Les Nouvelles calédoniennes : Voilà plusieurs années que vous sillonnez le monde pour donner des conférences. Vous adaptez votre discours à
chaque fois ?
J’essaie, autant que possible. Au lieu et surtout au public. Quand je suis dans un établissement scolaire, j’essaie de parler « jeune », ce qui est un vrai défi
pour moi. On ne parle pas à un lycéen, un enseignant ou un chercheur de la même façon. Mais l’important, c’est le message. Il passe souvent mieux quand
on aborde les choses avec humour, mais il faut faire attention à ne pas tomber dans le piège du rigolo. L’objectif, c’est qu’il n’y ait plus de situations terribles
où des autistes sont rejetés toute leur vie et qu’on accepte les différences sociales. Il y a du travail : le taux de scolarisation des autistes reste assez bas.
Il y a un message particulier à faire passer aux autorités calédoniennes, qui travaillent à un nouveau schéma du handicap ?
J’étais à Koné jeudi dans une des sessions permettant le « diagnostic » qui servira à élaborer ce schéma. Je suis très content que ce processus
démocratique puisse avoir lieu. Mais au-delà de ça, le défi, c’est que les hommes politiques, qui ne se sentent pas toujours très concernés, prennent le sujet
au sérieux. Le danger c’est d’avoir des textes très jolis sur la forme, mais sans mesures concrètes pour favoriser l’intégration.
Avez-vous vu l’image des autistes évoluer ?
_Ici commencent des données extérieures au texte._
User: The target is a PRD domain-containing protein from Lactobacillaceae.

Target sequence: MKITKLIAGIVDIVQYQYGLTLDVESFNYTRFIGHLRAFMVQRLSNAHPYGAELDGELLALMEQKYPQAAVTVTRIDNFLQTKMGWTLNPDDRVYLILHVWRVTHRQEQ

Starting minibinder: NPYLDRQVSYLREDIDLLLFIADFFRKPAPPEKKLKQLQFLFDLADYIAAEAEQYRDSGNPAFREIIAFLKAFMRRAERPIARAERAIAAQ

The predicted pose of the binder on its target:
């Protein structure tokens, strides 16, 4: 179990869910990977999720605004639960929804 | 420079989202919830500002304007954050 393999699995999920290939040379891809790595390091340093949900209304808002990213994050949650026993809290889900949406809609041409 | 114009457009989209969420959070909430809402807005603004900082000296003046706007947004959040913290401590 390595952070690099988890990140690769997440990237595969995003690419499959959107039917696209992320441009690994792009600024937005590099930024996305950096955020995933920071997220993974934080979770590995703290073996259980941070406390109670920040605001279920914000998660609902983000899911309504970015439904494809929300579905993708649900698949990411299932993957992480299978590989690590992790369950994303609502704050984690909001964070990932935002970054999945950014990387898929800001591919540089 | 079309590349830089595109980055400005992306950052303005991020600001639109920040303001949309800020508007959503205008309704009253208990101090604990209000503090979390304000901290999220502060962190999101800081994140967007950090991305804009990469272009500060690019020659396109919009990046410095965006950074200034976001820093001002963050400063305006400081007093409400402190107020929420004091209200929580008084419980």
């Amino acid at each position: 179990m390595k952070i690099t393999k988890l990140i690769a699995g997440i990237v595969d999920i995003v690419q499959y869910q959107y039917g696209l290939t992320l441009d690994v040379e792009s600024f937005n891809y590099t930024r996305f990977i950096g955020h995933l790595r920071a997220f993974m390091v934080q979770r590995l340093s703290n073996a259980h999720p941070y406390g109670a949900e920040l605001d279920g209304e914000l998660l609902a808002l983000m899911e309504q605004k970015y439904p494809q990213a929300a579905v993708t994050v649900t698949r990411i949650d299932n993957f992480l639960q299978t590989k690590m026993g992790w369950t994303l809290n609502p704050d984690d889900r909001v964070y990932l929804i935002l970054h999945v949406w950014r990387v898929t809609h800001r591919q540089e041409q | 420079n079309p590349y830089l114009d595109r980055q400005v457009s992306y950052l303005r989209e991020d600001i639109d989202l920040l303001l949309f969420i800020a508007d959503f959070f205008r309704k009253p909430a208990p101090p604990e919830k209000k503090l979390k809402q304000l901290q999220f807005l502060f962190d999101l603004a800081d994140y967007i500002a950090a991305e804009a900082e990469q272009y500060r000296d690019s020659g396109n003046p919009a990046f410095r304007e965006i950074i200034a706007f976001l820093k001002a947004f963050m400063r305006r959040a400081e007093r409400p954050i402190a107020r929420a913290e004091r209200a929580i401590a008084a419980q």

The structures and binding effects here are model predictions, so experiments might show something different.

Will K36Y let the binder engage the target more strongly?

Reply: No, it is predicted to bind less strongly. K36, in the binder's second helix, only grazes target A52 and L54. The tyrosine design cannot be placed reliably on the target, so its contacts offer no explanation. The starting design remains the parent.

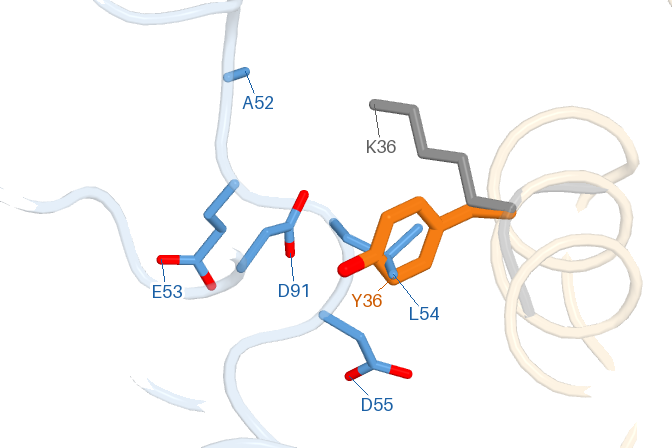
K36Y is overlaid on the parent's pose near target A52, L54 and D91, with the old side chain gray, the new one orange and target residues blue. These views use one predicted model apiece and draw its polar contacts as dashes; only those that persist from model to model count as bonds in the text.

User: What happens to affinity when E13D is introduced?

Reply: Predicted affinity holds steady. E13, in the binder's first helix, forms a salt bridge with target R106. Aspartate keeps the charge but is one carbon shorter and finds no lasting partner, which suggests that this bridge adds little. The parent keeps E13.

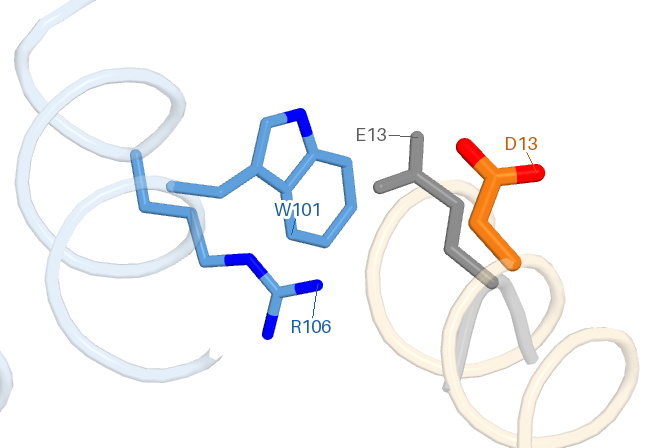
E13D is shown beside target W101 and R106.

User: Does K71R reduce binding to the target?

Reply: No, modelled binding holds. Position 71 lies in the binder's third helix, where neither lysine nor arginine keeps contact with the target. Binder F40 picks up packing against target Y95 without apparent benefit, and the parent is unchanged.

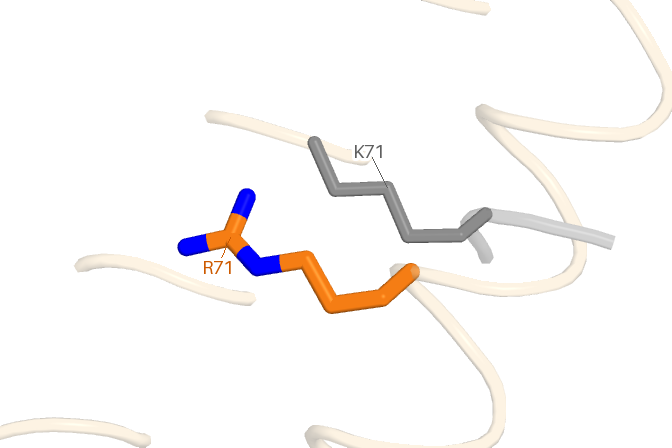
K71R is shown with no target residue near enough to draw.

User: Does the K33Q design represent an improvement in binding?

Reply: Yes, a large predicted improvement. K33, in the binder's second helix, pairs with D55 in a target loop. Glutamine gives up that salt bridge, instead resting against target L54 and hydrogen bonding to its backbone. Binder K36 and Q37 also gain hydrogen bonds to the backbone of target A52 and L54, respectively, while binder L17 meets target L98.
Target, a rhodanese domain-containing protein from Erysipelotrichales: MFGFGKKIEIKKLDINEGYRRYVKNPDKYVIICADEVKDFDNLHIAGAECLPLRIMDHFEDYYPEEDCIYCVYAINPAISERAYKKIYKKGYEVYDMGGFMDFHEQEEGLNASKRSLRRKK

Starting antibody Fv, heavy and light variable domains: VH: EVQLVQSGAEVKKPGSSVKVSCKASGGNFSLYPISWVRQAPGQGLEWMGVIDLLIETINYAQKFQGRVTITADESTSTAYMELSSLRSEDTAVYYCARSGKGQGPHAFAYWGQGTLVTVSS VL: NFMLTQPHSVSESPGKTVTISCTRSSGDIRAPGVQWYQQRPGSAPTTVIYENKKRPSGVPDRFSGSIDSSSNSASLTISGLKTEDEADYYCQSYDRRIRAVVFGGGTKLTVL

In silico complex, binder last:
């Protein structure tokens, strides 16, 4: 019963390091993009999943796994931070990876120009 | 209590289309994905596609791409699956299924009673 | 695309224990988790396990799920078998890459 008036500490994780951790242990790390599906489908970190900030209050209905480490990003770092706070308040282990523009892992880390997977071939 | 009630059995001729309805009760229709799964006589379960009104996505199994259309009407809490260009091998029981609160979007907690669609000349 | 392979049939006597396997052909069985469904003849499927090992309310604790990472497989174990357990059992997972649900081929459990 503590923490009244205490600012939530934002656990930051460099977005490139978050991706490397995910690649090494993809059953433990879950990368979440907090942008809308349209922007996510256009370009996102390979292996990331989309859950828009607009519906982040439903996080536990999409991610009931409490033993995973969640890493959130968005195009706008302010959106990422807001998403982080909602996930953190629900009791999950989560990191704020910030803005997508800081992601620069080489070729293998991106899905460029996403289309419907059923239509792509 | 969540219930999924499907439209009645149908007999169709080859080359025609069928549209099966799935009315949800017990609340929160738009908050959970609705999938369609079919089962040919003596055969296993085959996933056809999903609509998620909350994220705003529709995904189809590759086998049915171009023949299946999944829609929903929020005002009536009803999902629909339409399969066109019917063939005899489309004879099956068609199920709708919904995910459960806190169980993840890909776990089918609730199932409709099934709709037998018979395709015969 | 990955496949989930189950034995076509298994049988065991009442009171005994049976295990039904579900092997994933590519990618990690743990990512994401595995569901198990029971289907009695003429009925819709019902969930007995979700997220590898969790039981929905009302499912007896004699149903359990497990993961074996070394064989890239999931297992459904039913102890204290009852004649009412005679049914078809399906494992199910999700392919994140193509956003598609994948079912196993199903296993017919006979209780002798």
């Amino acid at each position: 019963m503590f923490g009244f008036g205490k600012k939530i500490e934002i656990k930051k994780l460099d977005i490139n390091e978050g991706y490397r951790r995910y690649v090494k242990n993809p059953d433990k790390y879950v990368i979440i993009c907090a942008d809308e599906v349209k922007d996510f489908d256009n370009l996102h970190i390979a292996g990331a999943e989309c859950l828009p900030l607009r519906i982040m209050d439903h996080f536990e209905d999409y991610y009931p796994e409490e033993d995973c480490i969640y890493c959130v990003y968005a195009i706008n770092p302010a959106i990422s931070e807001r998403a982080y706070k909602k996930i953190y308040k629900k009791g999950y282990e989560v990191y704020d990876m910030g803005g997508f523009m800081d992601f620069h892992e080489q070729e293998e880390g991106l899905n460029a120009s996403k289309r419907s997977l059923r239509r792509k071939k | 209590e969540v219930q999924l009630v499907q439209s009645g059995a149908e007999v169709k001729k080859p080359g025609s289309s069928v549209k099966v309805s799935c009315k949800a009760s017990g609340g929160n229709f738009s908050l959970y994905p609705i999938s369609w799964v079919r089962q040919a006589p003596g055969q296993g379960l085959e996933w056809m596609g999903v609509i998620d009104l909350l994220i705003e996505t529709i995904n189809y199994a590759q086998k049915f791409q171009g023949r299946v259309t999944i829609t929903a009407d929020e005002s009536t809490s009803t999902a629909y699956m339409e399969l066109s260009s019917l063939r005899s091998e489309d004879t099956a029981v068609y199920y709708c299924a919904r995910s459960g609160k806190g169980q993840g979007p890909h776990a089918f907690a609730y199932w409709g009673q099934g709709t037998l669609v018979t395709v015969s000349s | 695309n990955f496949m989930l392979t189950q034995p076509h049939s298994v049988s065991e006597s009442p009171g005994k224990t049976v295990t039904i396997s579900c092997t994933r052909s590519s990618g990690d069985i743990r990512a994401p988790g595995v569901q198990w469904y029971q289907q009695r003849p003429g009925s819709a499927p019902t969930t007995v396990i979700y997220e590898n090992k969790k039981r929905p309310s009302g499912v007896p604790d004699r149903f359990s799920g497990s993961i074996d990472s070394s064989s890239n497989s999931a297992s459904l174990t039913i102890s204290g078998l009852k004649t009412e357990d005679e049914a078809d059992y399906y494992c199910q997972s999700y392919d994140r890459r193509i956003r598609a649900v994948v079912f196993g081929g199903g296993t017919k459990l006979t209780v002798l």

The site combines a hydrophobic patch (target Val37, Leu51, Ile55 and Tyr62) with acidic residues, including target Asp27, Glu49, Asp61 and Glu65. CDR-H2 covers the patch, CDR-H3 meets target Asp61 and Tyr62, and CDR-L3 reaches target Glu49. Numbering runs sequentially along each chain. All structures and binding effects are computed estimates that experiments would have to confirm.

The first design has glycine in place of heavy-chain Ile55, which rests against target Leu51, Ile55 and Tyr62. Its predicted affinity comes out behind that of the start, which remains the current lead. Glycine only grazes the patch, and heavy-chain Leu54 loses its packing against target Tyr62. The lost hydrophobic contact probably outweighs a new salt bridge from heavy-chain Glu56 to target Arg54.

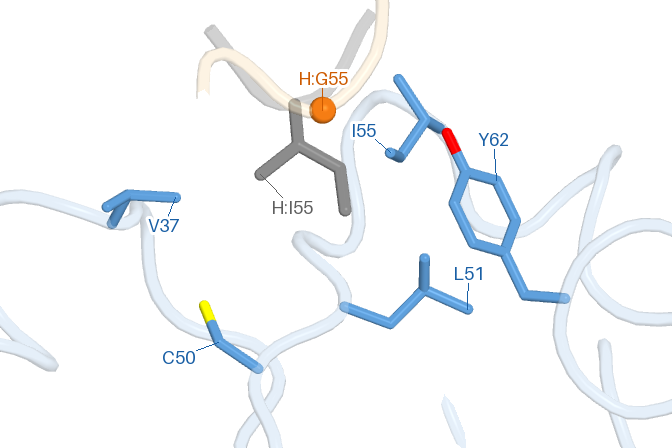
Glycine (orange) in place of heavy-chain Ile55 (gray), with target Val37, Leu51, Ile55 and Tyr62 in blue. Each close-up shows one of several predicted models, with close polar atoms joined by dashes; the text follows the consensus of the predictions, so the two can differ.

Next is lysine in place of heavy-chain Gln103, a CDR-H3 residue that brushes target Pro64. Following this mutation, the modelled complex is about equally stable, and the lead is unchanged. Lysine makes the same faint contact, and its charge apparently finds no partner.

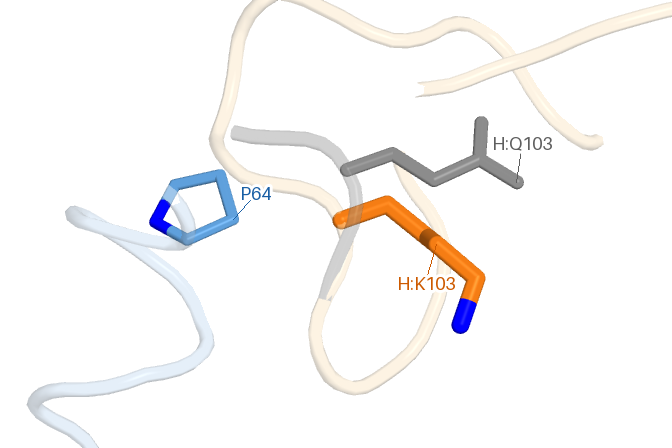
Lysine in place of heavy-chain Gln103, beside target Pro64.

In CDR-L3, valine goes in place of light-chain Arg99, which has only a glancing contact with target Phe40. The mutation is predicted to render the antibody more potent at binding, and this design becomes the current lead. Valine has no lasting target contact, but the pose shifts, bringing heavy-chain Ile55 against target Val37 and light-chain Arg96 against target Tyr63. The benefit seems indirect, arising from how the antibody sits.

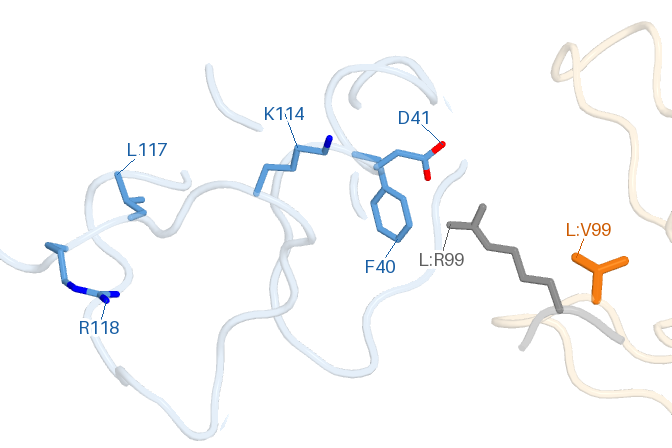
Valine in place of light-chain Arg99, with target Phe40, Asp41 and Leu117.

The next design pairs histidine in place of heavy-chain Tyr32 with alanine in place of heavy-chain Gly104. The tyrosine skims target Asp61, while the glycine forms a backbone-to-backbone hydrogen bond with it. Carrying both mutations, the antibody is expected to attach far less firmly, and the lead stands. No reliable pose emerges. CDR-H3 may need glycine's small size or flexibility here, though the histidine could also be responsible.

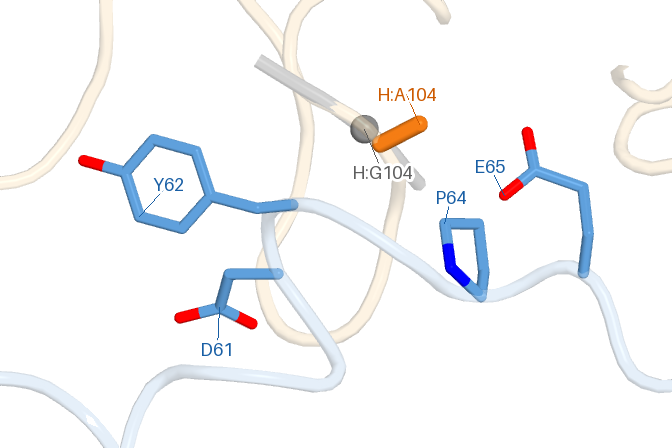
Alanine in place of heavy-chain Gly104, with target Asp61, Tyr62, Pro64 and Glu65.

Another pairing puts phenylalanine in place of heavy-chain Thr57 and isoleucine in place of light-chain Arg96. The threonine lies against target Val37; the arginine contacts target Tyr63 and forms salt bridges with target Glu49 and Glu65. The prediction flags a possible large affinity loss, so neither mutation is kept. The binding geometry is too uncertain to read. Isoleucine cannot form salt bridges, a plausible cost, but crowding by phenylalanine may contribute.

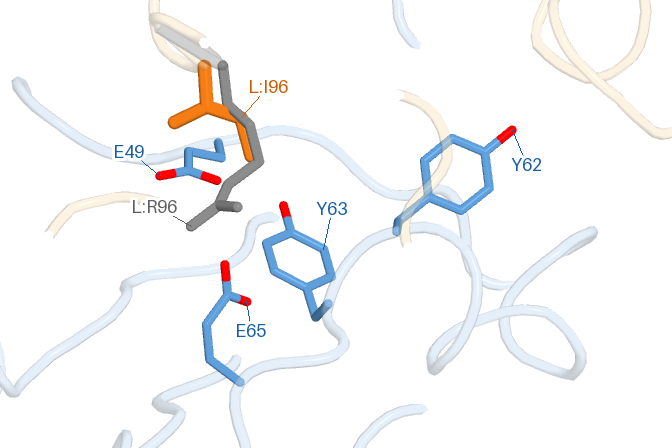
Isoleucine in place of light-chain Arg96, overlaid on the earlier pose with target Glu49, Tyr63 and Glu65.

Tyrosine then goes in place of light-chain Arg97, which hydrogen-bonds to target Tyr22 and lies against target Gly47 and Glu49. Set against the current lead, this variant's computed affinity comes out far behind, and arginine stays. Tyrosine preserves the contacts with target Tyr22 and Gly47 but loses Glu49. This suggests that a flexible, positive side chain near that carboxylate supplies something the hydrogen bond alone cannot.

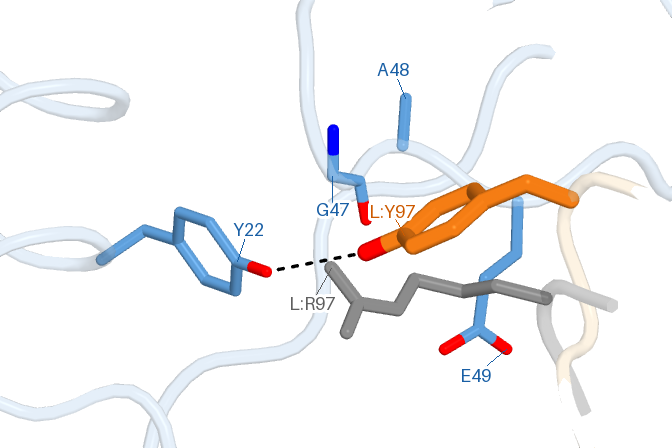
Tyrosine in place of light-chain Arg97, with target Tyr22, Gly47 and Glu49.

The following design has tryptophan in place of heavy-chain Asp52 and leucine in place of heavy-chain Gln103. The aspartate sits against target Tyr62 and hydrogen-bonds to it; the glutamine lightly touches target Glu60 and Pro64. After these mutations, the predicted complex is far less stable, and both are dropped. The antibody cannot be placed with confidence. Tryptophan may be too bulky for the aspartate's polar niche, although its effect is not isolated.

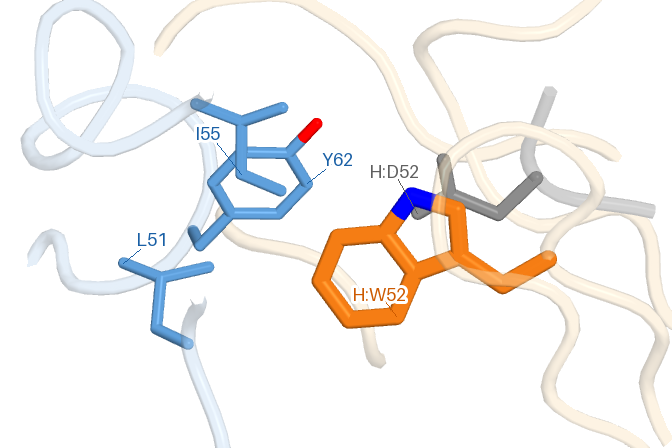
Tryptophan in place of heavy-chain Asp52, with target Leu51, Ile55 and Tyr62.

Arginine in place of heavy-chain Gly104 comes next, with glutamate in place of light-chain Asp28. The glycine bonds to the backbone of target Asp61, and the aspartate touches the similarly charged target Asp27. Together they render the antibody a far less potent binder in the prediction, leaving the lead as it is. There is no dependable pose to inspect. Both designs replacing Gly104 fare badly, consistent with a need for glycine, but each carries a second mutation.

Oui, il y a 40 ans, on avait seulement une vision déficiente de l’autisme. Celui qui bave et qui ne comprend rien. Puis il y a eu Rain Man, beaucoup de
documentaires, qui ont présenté le côté « petit génie », calculateur éclair. Cette image, plus flatteuse, est aussi déformée et problématique.
La difficulté, c’est de présenter l’autiste comme une personne, avec ses différences et ses aptitudes humaines. C’est un défi possible à relever. Dans
certains pays, où je passe, comme au Canada, quand je dis que je suis autiste, on me dit « oui, je m’en étais rendu compte, et alors ? ».
1%
C’est la proportion d’autistes dans la population. D’autres études parlent d’une personne sur 150. « Ça veut dire qu’il y a plus d’autistes en NouvelleCalédonie que d’habitants sur l’île des Pins », note en souriant Josef Schovanec, qui estime que 95% d’entre eux pourraient s’insérer dans le monde du
travail.
Repères
Conférences gratuites et travail politique
Alors que les autorités calédoniennes s’apprêtent à adopter un nouveau schéma directeur du handicap, l’association Moi Je Ted qui rassemble des familles
concernées par l’autisme, compte bien sur Josef Schovanec pour pousser le sujet dans le pays. Et lui a organisé une réelle tournée. Il s’exprimera le
mercredi 20 septembre à 18 heures à l'UNC, le 21 à l’auditorium de la province Sud (17 heures), le 23 septembre à Lifou, le 26 à 16 heures à la salle Pitiri
de Koné. Et rencontrera, avant son départ le 28, des représentants de l’ensemble des institutions politiques, du monde de l’entreprise ou de l’enseignement.